Where does the string "What" appear in the records? Copy each line that holds it.

(Saved data entries)
::::

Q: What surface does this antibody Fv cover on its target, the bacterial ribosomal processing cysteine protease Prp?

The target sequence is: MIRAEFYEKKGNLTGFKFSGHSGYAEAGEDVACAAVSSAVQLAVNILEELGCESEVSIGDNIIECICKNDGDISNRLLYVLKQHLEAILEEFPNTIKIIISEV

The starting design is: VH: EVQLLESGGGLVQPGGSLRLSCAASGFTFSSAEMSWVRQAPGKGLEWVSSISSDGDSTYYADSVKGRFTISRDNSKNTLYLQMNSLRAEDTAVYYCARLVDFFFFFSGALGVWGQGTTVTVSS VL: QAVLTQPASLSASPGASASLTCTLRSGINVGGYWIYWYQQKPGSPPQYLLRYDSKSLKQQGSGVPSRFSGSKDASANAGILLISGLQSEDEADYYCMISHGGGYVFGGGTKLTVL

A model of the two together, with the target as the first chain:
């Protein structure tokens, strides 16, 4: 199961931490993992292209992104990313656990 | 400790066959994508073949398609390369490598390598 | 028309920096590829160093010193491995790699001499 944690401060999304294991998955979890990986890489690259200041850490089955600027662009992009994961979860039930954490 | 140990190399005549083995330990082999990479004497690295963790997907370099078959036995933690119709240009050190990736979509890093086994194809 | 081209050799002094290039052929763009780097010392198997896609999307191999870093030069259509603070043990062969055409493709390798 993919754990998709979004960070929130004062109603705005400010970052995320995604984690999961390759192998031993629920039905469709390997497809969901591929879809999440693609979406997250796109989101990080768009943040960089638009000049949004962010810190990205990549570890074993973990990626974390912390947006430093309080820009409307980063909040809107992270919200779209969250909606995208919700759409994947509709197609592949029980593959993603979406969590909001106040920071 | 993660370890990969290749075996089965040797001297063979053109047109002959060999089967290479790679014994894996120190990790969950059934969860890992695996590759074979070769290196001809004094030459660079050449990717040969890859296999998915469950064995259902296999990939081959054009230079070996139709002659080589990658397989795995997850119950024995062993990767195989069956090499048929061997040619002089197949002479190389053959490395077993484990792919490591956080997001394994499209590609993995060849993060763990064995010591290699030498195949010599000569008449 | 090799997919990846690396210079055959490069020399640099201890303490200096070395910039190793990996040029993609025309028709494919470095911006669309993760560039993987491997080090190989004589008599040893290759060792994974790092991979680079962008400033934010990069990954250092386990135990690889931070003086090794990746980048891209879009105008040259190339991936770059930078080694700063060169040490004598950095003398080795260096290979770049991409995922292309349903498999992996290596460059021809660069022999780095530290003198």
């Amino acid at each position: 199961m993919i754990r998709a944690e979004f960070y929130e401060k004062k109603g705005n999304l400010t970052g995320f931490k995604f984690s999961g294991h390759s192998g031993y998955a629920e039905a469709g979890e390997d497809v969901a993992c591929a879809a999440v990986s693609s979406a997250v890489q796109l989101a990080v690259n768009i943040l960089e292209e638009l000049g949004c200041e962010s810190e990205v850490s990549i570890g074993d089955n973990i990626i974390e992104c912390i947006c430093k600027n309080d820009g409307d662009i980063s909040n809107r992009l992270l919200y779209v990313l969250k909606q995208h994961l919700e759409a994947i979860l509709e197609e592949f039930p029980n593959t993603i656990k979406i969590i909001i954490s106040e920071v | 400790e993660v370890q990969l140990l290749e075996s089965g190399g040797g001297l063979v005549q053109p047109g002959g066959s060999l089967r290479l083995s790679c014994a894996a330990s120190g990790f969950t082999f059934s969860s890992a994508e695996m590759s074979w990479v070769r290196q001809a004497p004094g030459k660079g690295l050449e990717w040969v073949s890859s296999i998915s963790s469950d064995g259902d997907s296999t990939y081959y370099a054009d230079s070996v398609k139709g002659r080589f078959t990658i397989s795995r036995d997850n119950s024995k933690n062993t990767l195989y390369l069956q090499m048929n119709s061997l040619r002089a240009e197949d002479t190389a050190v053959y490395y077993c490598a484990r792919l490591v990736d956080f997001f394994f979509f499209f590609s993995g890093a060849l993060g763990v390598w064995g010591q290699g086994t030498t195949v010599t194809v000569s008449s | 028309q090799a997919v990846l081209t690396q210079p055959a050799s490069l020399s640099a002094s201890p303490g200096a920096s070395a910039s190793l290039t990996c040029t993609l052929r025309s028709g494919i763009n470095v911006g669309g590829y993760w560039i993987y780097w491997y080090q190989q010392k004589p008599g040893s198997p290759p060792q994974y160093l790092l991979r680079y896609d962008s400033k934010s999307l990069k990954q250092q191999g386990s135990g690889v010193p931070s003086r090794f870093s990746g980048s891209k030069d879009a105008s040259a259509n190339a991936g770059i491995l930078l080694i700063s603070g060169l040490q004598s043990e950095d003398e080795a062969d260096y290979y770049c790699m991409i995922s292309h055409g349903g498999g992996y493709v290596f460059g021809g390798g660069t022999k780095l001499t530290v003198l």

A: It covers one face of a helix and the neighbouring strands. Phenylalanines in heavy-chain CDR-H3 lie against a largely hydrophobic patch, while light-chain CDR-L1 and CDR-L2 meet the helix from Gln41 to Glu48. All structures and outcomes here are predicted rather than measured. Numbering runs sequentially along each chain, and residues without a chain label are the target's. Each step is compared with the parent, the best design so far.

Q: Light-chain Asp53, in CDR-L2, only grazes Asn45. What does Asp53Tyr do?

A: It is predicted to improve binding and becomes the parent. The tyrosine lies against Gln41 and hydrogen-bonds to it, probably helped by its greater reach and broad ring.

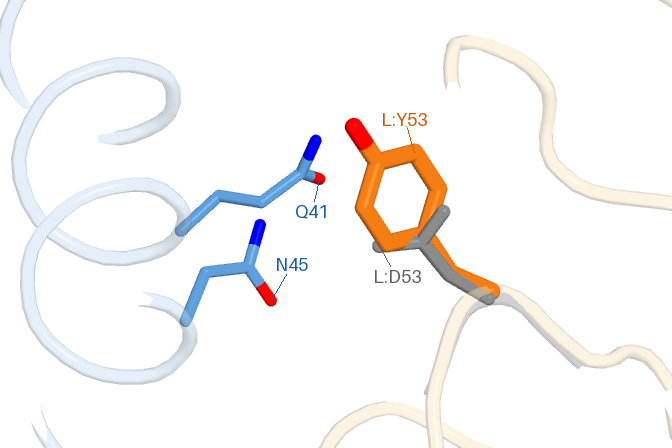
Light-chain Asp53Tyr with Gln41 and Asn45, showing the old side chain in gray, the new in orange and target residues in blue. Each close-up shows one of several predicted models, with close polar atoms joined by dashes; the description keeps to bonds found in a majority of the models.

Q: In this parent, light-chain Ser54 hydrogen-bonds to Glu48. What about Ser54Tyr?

::::

## REPLY TO THE TASK
Q: What surface does this antibody Fv cover on its target, the bacterial ribosomal processing cysteine protease Prp?
Q: Light-chain Asp53, in CDR-L2, only grazes Asn45. What does Asp53Tyr do?
Q: In this parent, light-chain Ser54 hydrogen-bonds to Glu48. What about Ser54Tyr?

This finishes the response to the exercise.